Getting back into a regular exercise program after the birth of your baby has many benefits:
- Helping your body recover from pregnancy and birth
- Regaining strength and fitness you may have lost during pregnancy
- Improving pelvic floor strength and function
- Reduced stress and improved mental health
- Increased energy levels
- Weight loss
Your body has been through big changes during pregnancy, and this is why it is important to return to exercise safely. These changes include: increased pressure on your pelvic floor, increased load and separation of your abdominal muscles, hormonal changes affecting your ligaments and joints (which can affect your body up to 6 months post pregnancy), changes to your posture. Doing too much, too soon can have long term health implications, and may result in: pelvic floor muscle dysfunction (urine leakage, prolapse), back pain or pelvic girdle pain.
Factors that will affect how soon and what intensity exercise you can safely do post pregnancy include:
- Whether you had a natural or c-section birth;
- If natural birth then: size of your baby, length of labour, use of instruments (forceps/ventouse), tearing/episiotomy;
- Your fitness levels pre-pregnancy and during pregnancy.
So, what can you do safely to begin with?
- Pelvic floor exercises: can be started day 1-2 post birth, as long as they are pain free. Your sensation in the area may be reduced to begin with, but keep practicing, sensation will return, and doing your exercises will help with healing.
- Practice your abdominal activation: gently draw your lower belly back towards your spine. This can be combined with your pelvic floor exercises.
- Walking: start with short walks for the first 3 weeks, then gradually increase your walking up to 30 minutes, at your own pace.

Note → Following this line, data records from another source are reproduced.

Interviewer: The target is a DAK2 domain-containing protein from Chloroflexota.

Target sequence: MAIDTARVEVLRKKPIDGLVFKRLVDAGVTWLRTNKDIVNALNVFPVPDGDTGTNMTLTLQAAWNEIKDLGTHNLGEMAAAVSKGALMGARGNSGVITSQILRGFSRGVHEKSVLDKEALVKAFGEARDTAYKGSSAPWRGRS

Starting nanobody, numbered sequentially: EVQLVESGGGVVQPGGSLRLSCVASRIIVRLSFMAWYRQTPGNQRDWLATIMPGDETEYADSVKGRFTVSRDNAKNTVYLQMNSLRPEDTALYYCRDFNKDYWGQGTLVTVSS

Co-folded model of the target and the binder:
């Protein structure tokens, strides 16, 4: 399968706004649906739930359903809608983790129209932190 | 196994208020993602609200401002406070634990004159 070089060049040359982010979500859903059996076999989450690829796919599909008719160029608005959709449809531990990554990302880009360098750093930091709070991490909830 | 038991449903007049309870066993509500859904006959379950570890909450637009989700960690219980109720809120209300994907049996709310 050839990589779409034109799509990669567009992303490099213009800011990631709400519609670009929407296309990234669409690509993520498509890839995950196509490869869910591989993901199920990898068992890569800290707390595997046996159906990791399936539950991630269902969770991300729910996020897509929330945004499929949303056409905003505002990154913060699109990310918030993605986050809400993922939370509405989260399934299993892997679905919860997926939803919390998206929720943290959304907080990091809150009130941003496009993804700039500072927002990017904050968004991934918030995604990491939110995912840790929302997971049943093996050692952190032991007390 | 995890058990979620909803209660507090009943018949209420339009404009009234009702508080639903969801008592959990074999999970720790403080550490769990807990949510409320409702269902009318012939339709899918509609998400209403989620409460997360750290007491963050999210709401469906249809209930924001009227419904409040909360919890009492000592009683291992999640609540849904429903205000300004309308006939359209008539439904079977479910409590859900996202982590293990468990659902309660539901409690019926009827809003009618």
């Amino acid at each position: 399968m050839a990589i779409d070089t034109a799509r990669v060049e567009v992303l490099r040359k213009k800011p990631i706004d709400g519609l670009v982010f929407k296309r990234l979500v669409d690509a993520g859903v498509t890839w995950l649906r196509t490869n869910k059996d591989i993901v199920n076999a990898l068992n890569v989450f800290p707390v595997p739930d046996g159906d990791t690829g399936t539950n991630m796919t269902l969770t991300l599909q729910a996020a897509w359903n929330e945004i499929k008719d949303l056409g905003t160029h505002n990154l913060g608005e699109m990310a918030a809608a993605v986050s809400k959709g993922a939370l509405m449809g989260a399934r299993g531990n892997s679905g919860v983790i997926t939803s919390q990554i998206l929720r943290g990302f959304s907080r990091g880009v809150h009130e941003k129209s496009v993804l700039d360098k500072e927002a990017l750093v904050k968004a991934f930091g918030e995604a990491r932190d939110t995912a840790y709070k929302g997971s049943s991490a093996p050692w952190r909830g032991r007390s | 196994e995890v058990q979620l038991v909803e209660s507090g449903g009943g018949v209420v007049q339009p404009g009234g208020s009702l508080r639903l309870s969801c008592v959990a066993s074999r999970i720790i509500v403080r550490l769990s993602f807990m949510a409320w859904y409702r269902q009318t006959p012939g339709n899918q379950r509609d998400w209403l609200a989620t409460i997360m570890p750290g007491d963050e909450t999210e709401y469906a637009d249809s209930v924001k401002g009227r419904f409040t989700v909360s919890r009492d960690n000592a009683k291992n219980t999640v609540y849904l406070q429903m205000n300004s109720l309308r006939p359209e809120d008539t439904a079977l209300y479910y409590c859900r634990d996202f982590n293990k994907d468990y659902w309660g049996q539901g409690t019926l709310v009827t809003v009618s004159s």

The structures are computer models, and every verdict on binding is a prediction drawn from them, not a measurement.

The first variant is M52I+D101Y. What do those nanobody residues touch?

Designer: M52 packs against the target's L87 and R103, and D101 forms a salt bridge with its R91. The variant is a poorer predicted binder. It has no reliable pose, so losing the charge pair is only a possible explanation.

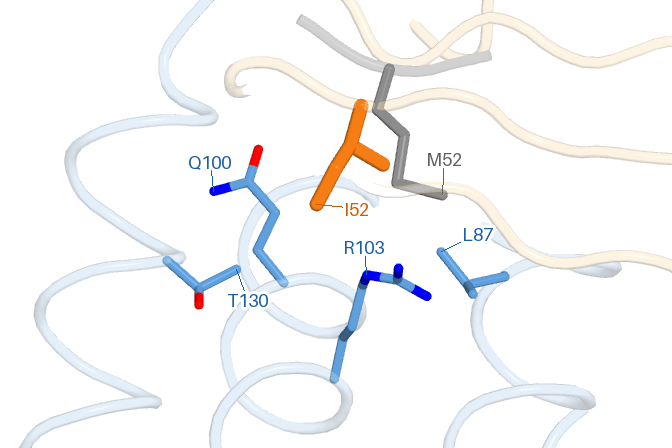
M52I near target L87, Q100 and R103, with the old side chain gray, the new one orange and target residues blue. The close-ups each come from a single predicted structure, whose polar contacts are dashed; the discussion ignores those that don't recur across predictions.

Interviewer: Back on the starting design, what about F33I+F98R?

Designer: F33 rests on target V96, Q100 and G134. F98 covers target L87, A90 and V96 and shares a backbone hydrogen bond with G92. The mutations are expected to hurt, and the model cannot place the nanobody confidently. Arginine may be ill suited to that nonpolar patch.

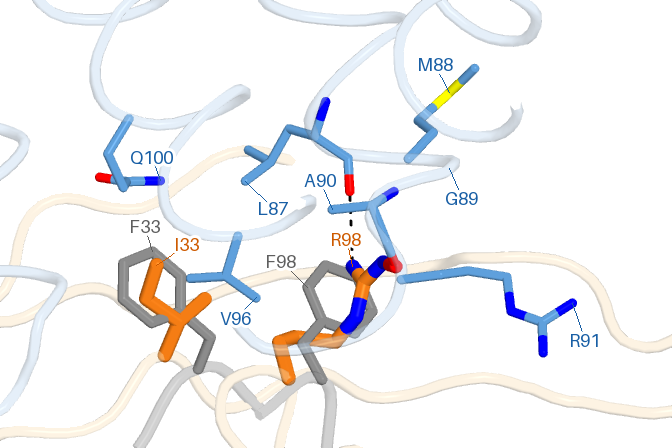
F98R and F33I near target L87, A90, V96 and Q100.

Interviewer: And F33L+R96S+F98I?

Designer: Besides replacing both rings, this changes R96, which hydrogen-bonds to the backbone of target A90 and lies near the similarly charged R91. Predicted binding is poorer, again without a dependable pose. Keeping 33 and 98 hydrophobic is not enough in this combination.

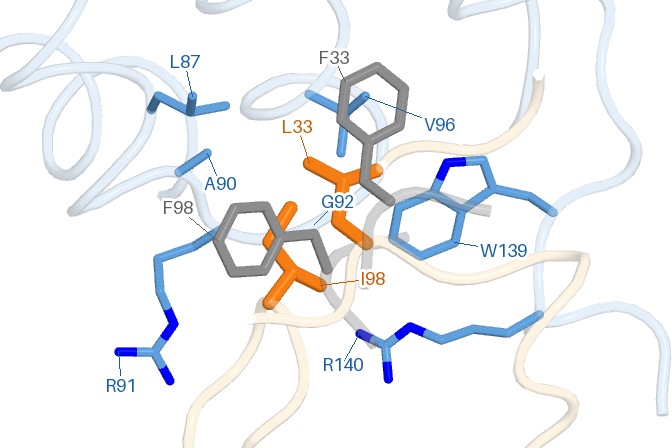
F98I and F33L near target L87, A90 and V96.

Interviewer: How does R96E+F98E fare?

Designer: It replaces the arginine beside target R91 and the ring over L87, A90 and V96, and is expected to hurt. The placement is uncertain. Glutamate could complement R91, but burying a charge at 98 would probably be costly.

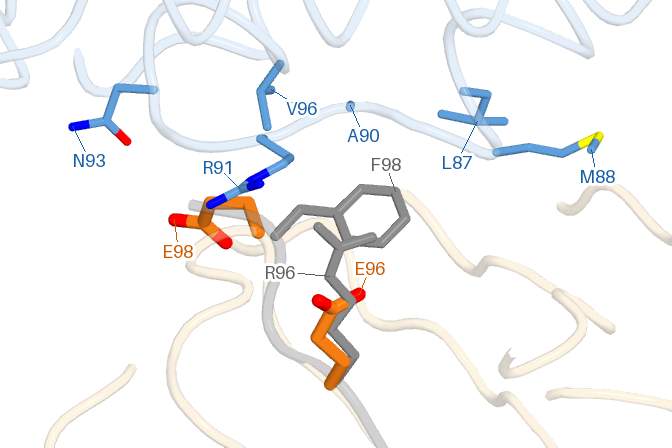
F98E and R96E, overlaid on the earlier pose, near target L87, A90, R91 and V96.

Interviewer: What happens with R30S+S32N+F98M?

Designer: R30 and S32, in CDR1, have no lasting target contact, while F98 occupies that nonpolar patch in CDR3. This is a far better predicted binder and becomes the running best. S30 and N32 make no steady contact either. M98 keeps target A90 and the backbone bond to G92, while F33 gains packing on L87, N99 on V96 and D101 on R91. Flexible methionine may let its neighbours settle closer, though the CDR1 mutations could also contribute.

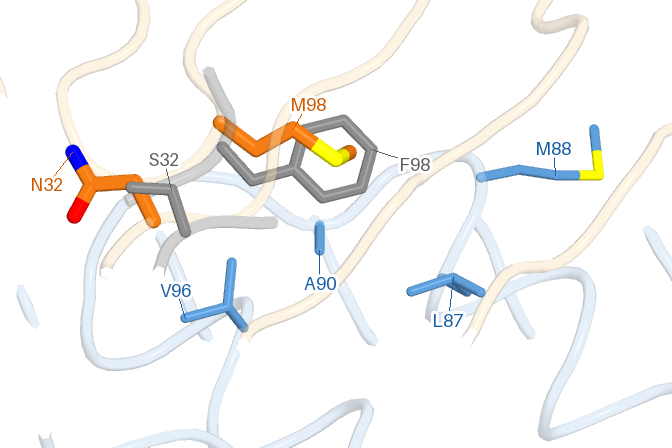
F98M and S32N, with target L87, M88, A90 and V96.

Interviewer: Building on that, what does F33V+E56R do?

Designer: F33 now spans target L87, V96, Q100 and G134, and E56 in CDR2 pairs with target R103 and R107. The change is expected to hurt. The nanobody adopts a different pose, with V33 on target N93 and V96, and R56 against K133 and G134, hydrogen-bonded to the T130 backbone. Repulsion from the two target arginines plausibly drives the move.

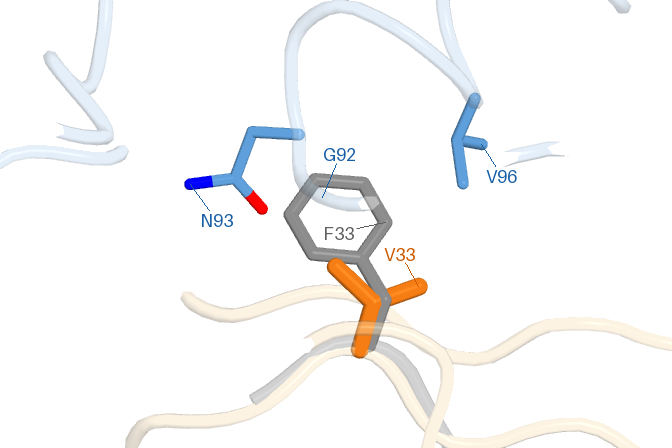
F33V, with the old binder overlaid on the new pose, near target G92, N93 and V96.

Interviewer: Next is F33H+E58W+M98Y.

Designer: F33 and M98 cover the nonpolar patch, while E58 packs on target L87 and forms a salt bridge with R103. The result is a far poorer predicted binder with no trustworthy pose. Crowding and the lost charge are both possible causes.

If you had a C-section, wait until 6 weeks before increasing from short walks.
- Pilates or low impact group classes: can begin after your six week GP check-up
- Gym program: light weights program, with no high impact exercise or heavy weights can begin after your 6 week check up (natural birth) or 3-4 months (C-section).
- Swimming: after your 6 week check up and 7 days after your bleeding has stopped.

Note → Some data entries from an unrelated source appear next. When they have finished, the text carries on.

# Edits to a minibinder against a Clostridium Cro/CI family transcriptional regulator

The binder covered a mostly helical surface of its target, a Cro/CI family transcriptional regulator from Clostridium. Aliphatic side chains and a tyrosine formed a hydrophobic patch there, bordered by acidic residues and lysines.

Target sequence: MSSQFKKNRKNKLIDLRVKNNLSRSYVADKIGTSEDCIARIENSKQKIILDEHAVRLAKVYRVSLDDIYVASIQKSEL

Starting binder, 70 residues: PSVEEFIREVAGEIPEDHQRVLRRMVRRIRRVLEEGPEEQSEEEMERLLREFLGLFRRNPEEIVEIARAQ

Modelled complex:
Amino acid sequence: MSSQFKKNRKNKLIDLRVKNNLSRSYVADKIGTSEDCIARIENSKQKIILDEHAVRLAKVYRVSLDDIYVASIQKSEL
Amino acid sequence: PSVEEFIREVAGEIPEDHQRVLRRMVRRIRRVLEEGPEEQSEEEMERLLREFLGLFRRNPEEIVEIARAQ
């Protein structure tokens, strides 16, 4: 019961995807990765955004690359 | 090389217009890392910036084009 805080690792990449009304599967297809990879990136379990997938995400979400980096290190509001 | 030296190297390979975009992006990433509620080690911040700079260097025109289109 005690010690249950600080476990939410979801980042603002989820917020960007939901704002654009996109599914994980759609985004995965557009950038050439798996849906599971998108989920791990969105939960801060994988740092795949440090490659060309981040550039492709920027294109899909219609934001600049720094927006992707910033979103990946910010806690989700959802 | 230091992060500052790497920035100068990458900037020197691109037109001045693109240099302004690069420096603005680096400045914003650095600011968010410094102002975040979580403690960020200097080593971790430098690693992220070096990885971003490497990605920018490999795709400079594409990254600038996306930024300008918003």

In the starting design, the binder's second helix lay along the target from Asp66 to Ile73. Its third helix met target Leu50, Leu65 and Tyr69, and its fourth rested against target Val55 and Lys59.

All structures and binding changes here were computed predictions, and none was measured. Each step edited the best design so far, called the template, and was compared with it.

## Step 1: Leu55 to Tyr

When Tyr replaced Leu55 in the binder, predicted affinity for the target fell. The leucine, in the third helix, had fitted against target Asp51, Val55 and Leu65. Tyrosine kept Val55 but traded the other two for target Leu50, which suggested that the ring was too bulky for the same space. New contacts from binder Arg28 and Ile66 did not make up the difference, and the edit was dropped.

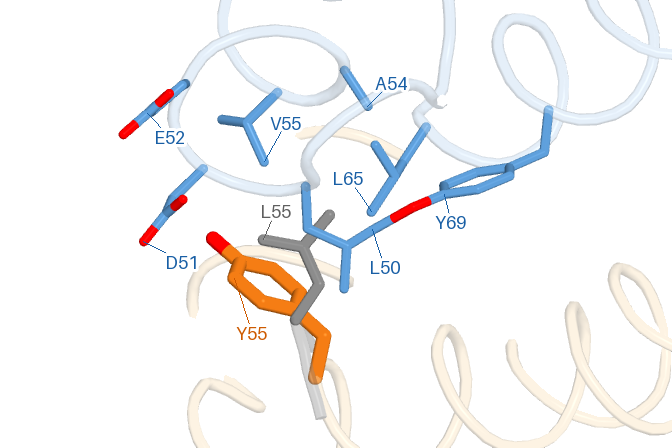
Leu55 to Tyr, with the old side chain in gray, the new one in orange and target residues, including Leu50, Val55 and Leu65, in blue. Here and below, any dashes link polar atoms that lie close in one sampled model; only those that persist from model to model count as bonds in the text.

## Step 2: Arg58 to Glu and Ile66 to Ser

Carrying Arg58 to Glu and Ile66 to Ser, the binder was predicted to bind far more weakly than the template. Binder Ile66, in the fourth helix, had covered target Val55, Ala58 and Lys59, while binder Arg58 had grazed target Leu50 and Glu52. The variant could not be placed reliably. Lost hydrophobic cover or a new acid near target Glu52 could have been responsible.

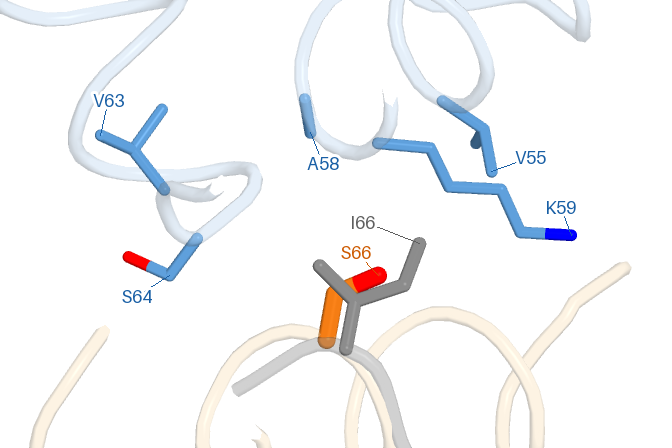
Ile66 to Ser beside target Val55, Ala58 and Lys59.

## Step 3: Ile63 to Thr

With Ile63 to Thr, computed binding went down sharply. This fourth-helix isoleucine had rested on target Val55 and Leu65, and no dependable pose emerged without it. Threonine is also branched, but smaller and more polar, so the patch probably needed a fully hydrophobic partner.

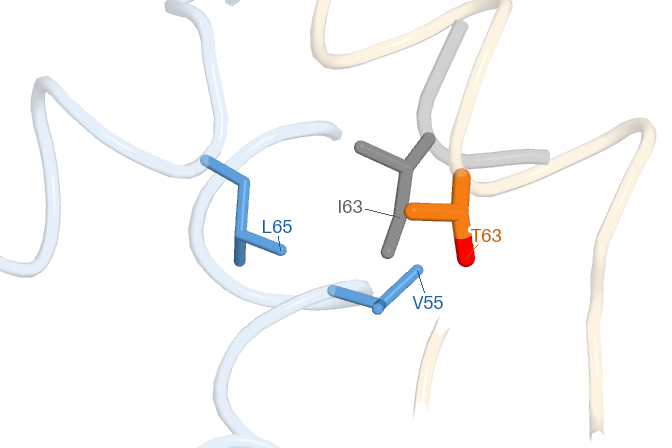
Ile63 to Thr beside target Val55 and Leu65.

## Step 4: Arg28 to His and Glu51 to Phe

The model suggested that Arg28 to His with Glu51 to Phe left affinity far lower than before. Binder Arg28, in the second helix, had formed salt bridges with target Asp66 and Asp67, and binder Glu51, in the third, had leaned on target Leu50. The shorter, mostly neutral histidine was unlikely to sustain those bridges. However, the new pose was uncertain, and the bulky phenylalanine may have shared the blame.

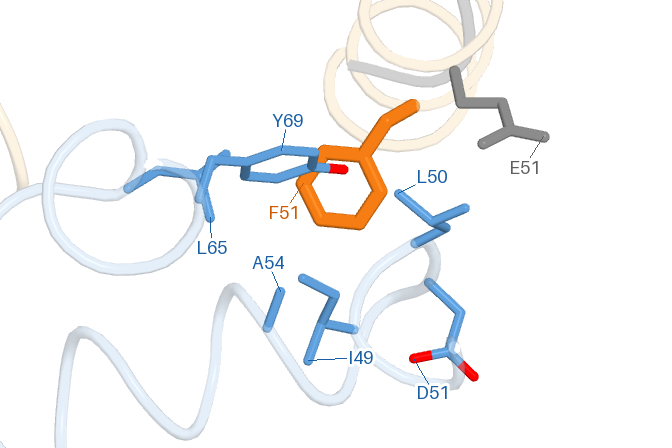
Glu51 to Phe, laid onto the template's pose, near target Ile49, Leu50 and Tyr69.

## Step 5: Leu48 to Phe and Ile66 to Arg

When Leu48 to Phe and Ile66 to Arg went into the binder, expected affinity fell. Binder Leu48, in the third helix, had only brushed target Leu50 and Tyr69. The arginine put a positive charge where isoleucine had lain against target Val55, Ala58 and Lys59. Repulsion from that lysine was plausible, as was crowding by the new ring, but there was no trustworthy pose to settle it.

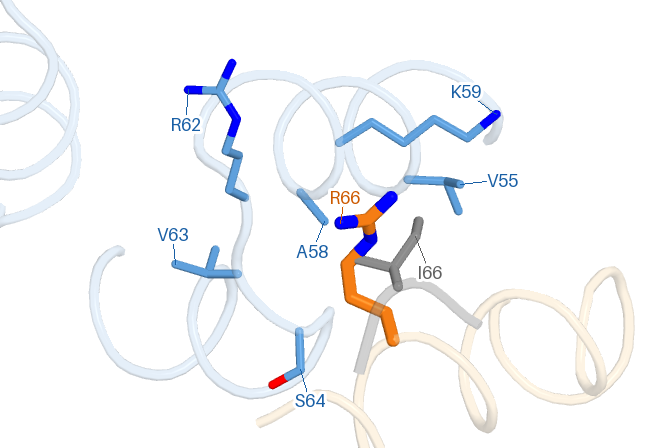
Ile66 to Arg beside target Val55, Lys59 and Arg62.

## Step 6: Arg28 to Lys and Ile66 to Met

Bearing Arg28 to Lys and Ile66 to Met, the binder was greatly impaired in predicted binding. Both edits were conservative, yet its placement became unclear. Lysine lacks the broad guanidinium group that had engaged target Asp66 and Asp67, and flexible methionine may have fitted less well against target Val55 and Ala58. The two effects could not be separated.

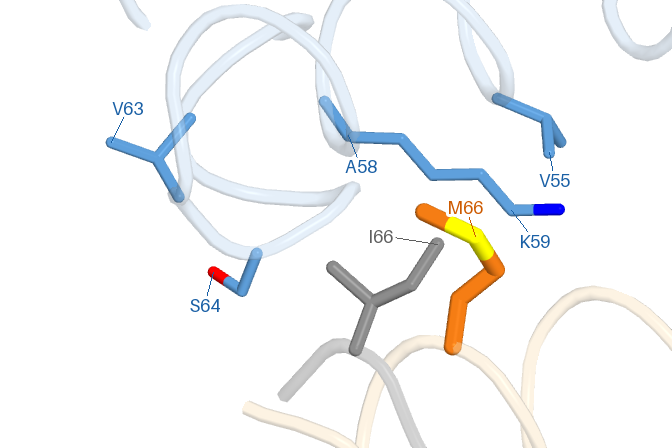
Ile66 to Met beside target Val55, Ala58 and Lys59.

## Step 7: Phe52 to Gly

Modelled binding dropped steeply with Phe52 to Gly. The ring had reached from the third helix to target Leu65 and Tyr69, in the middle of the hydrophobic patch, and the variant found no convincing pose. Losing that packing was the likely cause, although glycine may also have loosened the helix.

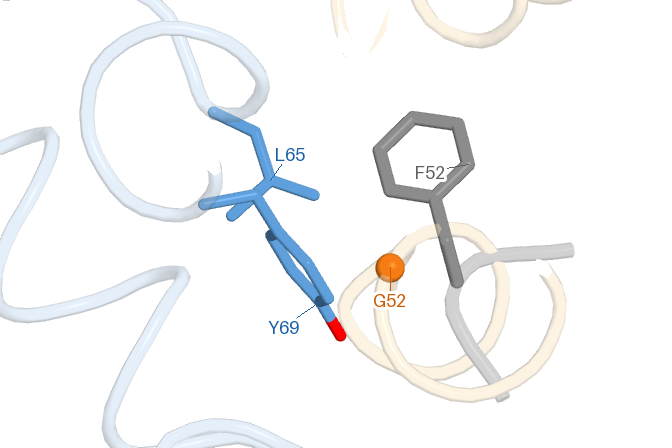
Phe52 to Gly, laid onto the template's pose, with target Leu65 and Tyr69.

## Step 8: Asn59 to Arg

It is best to avoid high intensity/strenuous exercise, and heavy weights for the first 12 weeks (natural birth) or 4 months (c-section) - things like running and tennis. Exercises that place excessive pressure on your abdominal wall and pelvic floor should be avoided - such as sit ups, planks, mountain climbers.
The following signs and symptoms will indicate you have done too much, or need to seek further advice from your doctor or physiotherapist:
- Back or pelvic pain during or post exercise
- Urine loss while exercising
- Vaginal heaviness
If you have any uncertainty or would like further information on where to start, taking into consideration where you are at individually, then please don’t hesitate to book in with one of our physiotherapists. We can give you advice on:
- How to do pelvic floor exercises
- How to activate your abdominals
- Introduce you to Pilates so you can join our mums and bubs group class
- Design an individualised home or gym exercise program
It is also important to be kind to yourself in the post-partum period, it is a very demanding stage of life, and fitting in exercise may be harder than it was before you became a mother. Fit it in when you can, even if you only manage 10-15 minutes, it is better than nothing and your body and mind will benefit!